The Bank of Ghana (BoG) has decided to hold steady the policy rate at 27 percent, citing persistent inflationary pressures, particularly within the food sector, as the primary reason. This decision reflects the MPC’s assessment that inflation remains significantly above the medium-term target of 8±2 percent. While global economic conditions have generally improved in 2024, with easing inflationary pressures and more accommodative monetary policies in several countries, the BoG remains cautious. The committee acknowledges the potential for improved investor sentiment towards emerging markets like Ghana, but also recognizes the risks posed by a strengthening US dollar, a consequence of anticipated US economic policies. Therefore, the BoG emphasizes the need for carefully coordinated fiscal and monetary policies to mitigate potential spillover effects on the Ghanaian economy.

Ghana’s external sector performance has been positive, characterized by robust reserve growth, primarily driven by increased gold exports. This has contributed to exchange rate stability. The outlook for the external sector remains optimistic, with favorable commodity prices and improved production anticipated. However, the BoG remains vigilant about potential risks, such as challenges in the energy sector, which could impact the overall economic stability. Maintaining a stable exchange rate remains a priority, and the BoG will closely monitor these external factors to ensure continued positive performance.

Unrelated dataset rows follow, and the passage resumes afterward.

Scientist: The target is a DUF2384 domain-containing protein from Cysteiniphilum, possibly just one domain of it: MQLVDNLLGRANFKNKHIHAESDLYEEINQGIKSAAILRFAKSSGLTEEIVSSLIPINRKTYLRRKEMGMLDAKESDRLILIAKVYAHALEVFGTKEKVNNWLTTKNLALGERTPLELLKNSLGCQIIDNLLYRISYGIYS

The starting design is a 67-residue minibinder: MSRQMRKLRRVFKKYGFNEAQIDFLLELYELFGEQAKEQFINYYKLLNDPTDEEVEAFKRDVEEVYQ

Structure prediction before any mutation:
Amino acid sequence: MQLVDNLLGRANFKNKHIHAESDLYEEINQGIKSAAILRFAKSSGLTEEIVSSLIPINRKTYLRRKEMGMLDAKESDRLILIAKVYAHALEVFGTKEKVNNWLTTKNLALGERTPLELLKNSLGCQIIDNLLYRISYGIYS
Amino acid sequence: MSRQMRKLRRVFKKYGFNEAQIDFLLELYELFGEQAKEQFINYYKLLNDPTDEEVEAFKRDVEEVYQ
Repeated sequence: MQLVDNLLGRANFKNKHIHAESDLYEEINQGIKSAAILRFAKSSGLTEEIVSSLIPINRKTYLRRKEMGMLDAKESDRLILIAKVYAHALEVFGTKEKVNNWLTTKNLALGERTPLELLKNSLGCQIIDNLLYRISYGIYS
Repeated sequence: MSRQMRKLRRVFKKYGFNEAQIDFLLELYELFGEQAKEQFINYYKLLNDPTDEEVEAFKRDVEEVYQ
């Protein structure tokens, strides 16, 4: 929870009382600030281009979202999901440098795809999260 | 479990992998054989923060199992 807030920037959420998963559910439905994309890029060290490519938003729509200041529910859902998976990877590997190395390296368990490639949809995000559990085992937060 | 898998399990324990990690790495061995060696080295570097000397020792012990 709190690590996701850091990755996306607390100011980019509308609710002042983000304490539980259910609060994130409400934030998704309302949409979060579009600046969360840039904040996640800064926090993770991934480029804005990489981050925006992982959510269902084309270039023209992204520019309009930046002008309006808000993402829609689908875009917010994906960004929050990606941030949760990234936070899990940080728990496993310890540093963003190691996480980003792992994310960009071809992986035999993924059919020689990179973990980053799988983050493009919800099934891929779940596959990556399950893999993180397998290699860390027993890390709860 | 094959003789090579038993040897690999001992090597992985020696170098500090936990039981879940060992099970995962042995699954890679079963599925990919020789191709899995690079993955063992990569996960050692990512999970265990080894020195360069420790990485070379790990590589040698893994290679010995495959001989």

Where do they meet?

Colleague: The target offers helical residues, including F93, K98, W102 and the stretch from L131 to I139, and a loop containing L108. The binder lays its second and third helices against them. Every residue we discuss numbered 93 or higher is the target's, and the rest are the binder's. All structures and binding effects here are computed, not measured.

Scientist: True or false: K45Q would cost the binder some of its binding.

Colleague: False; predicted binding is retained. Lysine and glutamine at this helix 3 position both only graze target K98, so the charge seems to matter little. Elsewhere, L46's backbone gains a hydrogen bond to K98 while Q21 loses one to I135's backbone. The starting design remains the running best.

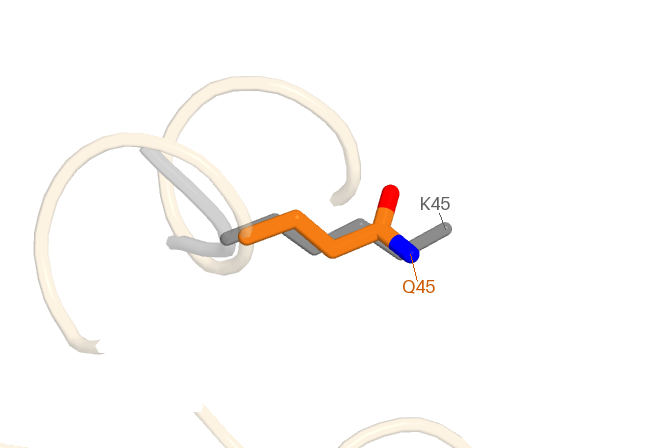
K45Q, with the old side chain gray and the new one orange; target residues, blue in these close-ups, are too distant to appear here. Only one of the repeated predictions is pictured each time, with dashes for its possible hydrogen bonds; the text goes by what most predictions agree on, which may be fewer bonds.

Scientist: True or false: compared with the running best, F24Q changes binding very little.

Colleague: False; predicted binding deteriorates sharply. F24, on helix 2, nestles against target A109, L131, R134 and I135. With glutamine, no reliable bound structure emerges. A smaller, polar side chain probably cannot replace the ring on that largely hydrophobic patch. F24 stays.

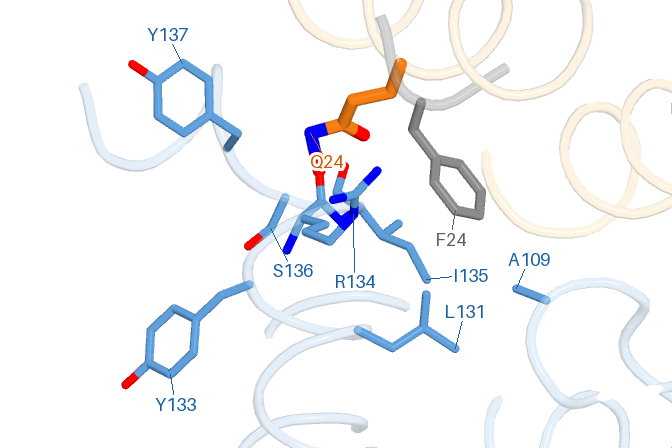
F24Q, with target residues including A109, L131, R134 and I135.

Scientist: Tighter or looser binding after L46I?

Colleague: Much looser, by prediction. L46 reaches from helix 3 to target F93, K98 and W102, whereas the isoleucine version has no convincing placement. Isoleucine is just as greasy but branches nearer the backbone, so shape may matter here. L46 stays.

The improved macroeconomic environment has positively impacted the banking sector. The BoG is committed to ensuring financial stability by requiring banks with capital shortfalls to adhere to recapitalization plans. Increased supervisory oversight will focus on addressing high non-performing loans (NPLs), a potential risk to the industry’s stability. The expectation is that the improved macroeconomic conditions will also enhance the debt servicing capacity of corporations and households, thereby mitigating future NPL accumulation. This multi-pronged approach aims to strengthen the banking sector and ensure its resilience against potential shocks.

Inflation remains a major concern for the BoG. Food prices, particularly affected by climate-related factors like dry spells and delayed rains in key agricultural regions, have been the main driver of inflationary pressures. Supply chain disruptions have also played a role. While the 2024 inflation target was missed, the BoG expects disinflation to resume in the coming period, contingent on renewed fiscal consolidation efforts by the new administration, as outlined in their economic policy agenda and the upcoming 2025 budget.

The Bank of Ghana’s decision to maintain the policy rate reflects a balanced approach, acknowledging both the positive global economic trends and the specific challenges facing the Ghanaian economy. The focus on strengthening the banking sector, coupled with the anticipation of fiscal consolidation, underscores the BoG’s commitment to achieving medium-term price stability. The MPC will continue to monitor both domestic and international developments, adjusting policies as necessary to ensure macroeconomic stability and sustainable economic growth.

The interplay between global economic forces and domestic challenges will significantly influence Ghana’s economic trajectory in the near term. The BoG’s proactive stance, emphasizing both vigilance and strategic intervention, aims to navigate these complexities effectively. The success of this approach will depend on the coordinated efforts of both monetary and fiscal authorities, as well as the resilience of the Ghanaian economy in the face of potential external shocks. The forthcoming budget statement and the new administration’s economic policy will play a crucial role in shaping this trajectory and determining the effectiveness of the BoG’s monetary policy stance.